Mecillinam is highly active in vitro against Chlamydia spp. We aimed to determine whether mecillinam should be evaluated further as treatment for genital Chlamydia trachomatis infection. The study was conducted at an open-access clinic for sexually transmitted infections in Oslo, Norway. We planned to include 50 patients. Participants were asymptomatic, heterosexual male patients with a first-void urine sample found to be positive for C. trachomatis by PCR. Treatment consisted of 400 mg of pivmecillinam hydrochloride three times a day for 7 days. A test-of-cure sample, a medication diary and a questionnaire were returned by the participants, and they were used to evaluate treatment outcome, compliance, risk of reinfection and theoretical percentage of time above MIC (t/MIC %).
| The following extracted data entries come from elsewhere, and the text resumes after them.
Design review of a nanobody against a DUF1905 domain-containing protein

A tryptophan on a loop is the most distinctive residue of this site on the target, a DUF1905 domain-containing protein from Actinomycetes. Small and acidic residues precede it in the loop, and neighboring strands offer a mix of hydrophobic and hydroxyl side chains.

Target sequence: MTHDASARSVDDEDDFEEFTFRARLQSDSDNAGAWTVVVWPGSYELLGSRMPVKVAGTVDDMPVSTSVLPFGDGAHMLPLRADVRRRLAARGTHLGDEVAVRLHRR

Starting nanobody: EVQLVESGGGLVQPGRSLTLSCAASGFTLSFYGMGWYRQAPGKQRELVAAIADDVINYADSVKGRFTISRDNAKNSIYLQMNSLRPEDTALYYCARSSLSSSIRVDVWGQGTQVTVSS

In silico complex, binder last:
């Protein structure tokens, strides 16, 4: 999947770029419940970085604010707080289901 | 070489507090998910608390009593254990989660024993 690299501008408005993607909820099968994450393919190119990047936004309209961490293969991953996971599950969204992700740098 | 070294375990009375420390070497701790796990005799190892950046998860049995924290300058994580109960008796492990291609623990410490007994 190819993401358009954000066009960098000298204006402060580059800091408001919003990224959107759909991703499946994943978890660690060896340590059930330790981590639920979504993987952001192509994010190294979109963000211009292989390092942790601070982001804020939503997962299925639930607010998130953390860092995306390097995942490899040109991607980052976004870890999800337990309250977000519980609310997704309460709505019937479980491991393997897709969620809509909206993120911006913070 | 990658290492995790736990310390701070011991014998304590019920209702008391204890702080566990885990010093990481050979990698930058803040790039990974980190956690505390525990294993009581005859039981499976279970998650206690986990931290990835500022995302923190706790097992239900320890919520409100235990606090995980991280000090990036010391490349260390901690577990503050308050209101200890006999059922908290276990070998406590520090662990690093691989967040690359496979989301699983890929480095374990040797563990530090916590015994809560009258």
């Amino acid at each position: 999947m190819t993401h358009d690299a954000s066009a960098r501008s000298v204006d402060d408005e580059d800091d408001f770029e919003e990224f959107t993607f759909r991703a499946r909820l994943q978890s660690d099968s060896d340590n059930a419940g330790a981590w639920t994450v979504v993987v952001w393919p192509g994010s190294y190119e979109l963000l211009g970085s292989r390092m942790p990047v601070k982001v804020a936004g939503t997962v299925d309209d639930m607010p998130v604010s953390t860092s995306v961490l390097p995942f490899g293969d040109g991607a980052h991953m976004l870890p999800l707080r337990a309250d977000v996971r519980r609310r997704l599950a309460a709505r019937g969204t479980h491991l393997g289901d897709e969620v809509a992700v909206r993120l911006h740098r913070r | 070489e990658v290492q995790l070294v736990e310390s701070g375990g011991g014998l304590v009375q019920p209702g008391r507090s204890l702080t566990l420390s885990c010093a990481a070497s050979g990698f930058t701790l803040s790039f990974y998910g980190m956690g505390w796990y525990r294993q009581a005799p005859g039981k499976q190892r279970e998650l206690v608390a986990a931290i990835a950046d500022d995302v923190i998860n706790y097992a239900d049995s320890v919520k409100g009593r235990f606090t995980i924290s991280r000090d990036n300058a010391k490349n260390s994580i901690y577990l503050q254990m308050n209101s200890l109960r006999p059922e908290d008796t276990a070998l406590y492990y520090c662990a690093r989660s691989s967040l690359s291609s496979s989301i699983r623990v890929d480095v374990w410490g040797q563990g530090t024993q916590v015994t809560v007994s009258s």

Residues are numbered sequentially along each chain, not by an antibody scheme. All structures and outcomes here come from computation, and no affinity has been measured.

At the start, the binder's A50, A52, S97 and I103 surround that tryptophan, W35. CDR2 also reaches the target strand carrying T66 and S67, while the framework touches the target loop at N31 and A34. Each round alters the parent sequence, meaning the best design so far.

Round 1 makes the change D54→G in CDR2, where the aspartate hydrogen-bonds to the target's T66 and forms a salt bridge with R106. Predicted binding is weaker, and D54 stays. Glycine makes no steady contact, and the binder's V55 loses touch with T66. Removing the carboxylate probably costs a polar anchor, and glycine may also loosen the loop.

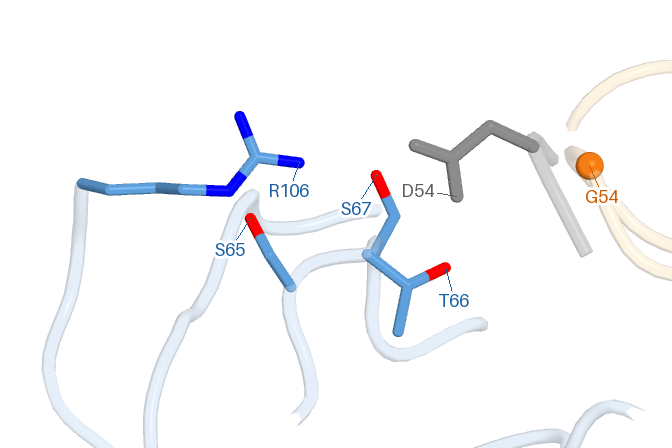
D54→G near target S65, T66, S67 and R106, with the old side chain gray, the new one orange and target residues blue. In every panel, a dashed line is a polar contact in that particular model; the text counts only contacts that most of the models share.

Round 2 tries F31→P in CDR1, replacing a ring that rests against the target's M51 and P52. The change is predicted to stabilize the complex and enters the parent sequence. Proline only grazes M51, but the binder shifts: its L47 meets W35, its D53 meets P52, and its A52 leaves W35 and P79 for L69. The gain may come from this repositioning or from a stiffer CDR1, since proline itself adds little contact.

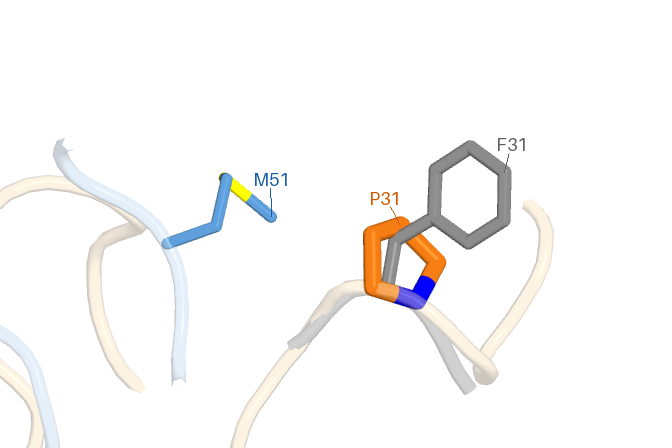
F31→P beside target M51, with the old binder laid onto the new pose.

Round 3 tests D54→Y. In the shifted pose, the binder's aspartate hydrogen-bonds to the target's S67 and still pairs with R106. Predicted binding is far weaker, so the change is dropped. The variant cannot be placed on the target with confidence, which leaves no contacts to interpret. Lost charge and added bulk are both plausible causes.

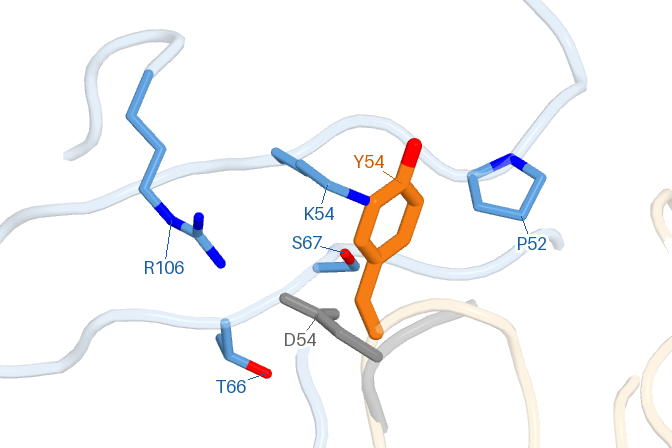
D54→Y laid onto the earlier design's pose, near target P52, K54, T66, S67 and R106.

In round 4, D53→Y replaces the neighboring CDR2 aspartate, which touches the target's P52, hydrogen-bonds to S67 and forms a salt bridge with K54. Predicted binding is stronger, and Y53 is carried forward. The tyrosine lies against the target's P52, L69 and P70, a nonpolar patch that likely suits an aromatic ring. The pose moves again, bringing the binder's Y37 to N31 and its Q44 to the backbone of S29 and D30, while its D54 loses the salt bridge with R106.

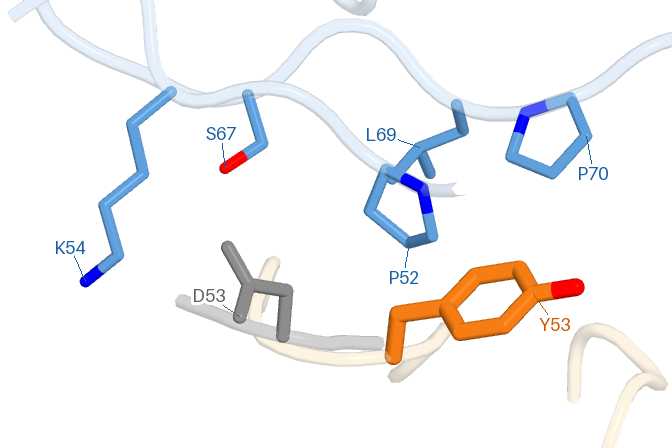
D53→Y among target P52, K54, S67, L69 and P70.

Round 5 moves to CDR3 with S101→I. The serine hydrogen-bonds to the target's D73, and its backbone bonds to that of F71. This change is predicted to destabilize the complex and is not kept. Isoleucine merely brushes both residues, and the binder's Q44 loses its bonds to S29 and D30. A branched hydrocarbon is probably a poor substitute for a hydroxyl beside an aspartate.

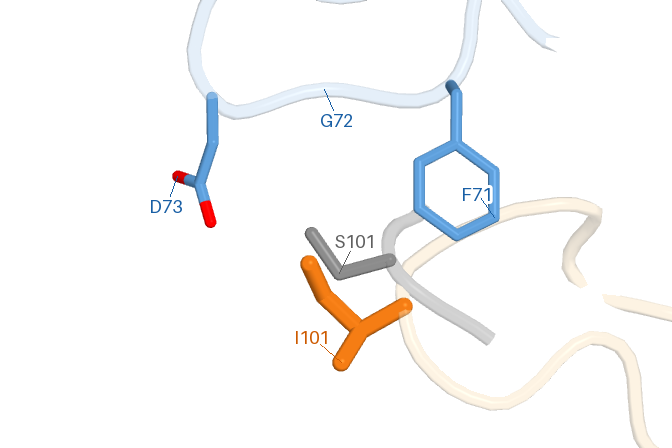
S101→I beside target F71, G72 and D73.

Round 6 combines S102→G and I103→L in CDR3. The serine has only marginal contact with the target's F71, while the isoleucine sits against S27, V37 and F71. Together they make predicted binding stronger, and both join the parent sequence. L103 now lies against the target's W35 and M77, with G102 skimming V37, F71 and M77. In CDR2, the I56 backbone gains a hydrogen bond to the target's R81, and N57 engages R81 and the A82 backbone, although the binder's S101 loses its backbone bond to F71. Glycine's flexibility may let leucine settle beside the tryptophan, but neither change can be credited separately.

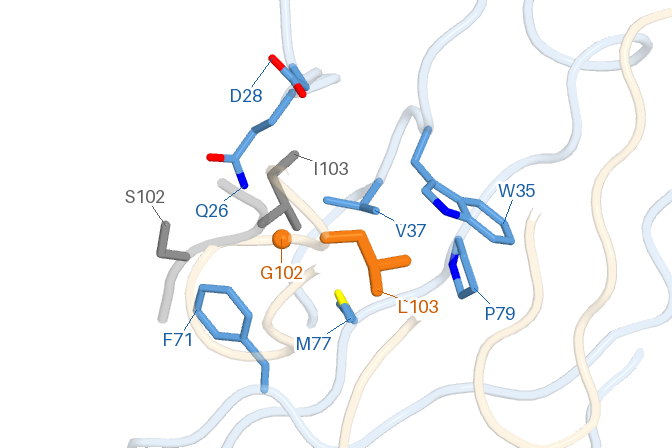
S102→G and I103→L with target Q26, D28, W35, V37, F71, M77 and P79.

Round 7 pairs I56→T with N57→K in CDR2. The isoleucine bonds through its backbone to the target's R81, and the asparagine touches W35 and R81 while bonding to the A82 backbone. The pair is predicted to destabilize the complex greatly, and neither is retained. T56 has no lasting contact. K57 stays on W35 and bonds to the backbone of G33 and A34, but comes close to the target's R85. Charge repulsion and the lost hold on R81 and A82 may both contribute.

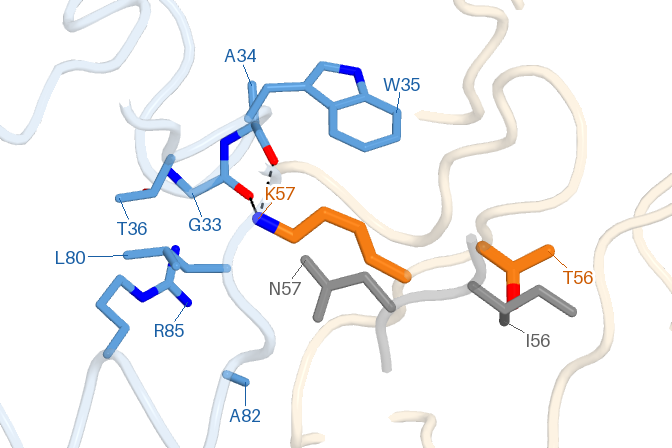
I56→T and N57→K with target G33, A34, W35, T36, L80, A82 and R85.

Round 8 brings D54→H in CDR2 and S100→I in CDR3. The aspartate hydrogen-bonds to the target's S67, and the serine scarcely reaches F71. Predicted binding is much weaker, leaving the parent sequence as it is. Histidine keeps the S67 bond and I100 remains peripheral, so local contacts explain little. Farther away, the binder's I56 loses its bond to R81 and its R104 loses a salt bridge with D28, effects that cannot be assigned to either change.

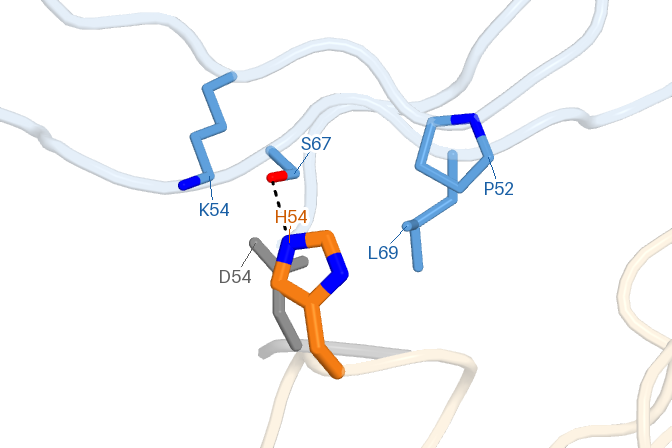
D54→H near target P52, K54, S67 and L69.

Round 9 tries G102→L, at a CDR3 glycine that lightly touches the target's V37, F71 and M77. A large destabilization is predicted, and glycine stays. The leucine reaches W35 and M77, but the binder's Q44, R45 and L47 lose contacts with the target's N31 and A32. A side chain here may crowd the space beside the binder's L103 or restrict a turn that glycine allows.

The study was registered in Eudra-CT (no. 2013-002379-179) and clinicaltrals.gov (NCT02083276). The study was discontinued after including 20 patients, due to a high failure rate. Only two of the 17 participants who delivered a test-of-cure sample were cured. Three participants reported condomless sex before the follow-up sample. When the average or most favourable pharmacokinetics (PK)/pharmacodynamics (PD) reported from other studies were applied in a theoretical model, the estimated t/MIC % was above 50% for all of the 15 participants returning a medication diary. Using the least favourable PK/PD, no participant had t/MIC % of >36%. The mean dose interval was 8 h 36 min (standard deviation 3 h 12 min). A low cure rate combined with uncertainty about intracellular availability and attained t/MIC % makes mecillinam an unattractive candidate for further evaluation as treatment for genital C. trachomatis infection.